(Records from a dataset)

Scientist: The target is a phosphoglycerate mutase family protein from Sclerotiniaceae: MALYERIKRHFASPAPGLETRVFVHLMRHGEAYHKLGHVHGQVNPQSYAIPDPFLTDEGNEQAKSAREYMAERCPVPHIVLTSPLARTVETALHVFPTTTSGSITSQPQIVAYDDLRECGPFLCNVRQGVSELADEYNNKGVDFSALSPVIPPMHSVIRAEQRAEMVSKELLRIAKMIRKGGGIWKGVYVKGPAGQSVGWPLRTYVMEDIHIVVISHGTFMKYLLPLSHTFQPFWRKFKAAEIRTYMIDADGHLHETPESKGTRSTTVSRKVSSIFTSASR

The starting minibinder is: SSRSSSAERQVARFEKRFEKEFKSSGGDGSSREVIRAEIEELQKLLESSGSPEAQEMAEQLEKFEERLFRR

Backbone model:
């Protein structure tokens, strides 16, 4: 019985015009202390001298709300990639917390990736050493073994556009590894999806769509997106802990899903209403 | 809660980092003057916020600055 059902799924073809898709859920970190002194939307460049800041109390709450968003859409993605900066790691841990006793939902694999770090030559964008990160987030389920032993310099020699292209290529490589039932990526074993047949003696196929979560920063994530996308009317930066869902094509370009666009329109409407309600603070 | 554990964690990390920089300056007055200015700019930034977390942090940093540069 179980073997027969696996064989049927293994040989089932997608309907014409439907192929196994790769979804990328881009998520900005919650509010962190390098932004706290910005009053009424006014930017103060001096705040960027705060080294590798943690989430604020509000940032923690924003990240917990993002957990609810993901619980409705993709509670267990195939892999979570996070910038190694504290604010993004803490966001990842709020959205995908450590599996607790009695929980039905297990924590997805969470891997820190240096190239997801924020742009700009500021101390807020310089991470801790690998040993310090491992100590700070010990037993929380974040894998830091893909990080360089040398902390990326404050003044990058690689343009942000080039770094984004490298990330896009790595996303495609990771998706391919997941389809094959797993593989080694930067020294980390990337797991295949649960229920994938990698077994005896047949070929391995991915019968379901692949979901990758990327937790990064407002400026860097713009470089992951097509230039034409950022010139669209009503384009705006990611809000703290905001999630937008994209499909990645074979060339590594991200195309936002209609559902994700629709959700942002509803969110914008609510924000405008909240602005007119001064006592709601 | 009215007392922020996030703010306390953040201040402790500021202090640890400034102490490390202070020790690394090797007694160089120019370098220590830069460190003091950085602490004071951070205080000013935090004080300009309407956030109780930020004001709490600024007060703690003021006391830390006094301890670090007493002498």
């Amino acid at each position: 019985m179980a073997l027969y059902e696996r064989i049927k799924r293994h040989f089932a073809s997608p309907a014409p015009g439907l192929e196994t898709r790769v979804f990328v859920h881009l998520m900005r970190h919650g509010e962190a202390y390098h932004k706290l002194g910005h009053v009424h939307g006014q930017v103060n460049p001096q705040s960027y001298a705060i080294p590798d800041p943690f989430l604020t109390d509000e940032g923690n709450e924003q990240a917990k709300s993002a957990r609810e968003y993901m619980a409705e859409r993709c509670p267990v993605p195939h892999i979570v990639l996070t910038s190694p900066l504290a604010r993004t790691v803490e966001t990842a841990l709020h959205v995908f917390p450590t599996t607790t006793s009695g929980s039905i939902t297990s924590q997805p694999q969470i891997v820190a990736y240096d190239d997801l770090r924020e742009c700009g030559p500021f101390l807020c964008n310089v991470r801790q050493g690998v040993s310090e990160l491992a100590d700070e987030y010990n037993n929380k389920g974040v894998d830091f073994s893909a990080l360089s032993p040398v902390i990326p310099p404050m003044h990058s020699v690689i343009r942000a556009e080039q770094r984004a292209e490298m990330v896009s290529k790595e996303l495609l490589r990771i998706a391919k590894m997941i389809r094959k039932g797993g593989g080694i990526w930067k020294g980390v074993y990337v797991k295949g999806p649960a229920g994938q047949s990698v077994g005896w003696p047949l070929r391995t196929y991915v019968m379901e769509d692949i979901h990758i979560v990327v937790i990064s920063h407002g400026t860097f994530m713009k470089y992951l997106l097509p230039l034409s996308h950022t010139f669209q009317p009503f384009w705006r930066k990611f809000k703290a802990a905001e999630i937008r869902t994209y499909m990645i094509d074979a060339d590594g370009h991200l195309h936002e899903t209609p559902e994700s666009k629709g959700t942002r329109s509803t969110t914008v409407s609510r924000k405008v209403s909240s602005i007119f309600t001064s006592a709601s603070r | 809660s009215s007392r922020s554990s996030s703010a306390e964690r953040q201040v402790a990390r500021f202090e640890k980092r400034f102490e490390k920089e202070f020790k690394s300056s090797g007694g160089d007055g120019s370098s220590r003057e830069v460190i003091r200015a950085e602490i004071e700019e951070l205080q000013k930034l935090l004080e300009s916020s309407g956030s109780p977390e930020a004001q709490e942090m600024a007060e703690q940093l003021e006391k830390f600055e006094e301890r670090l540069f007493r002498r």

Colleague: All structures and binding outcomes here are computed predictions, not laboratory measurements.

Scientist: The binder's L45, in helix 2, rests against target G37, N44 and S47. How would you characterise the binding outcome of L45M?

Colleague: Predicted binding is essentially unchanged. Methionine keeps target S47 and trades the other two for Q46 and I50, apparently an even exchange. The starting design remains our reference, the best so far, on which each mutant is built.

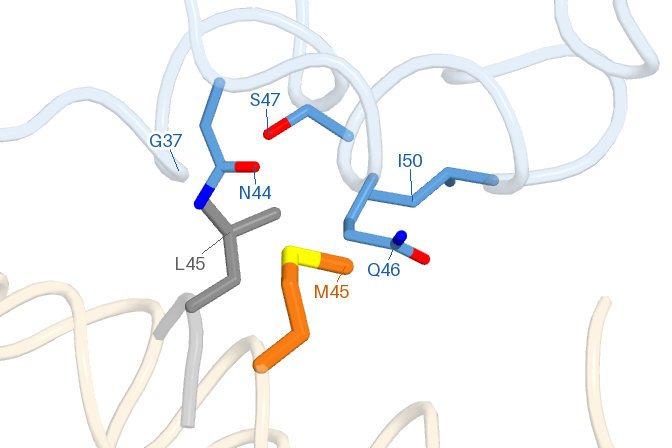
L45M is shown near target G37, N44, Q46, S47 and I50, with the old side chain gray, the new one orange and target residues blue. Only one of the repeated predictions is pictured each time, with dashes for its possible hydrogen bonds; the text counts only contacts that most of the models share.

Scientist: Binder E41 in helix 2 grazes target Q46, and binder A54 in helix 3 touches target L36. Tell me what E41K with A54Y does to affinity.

**ACTIVITY**
Pick out and copy the lines of the entries that hold the string "predictions".

**ANSWER TO THE EXERCISE**
Colleague: All structures and binding outcomes here are computed predictions, not laboratory measurements.
L45M is shown near target G37, N44, Q46, S47 and I50, with the old side chain gray, the new one orange and target residues blue. Only one of the repeated predictions is pictured each time, with dashes for its possible hydrogen bonds; the text counts only contacts that most of the models share.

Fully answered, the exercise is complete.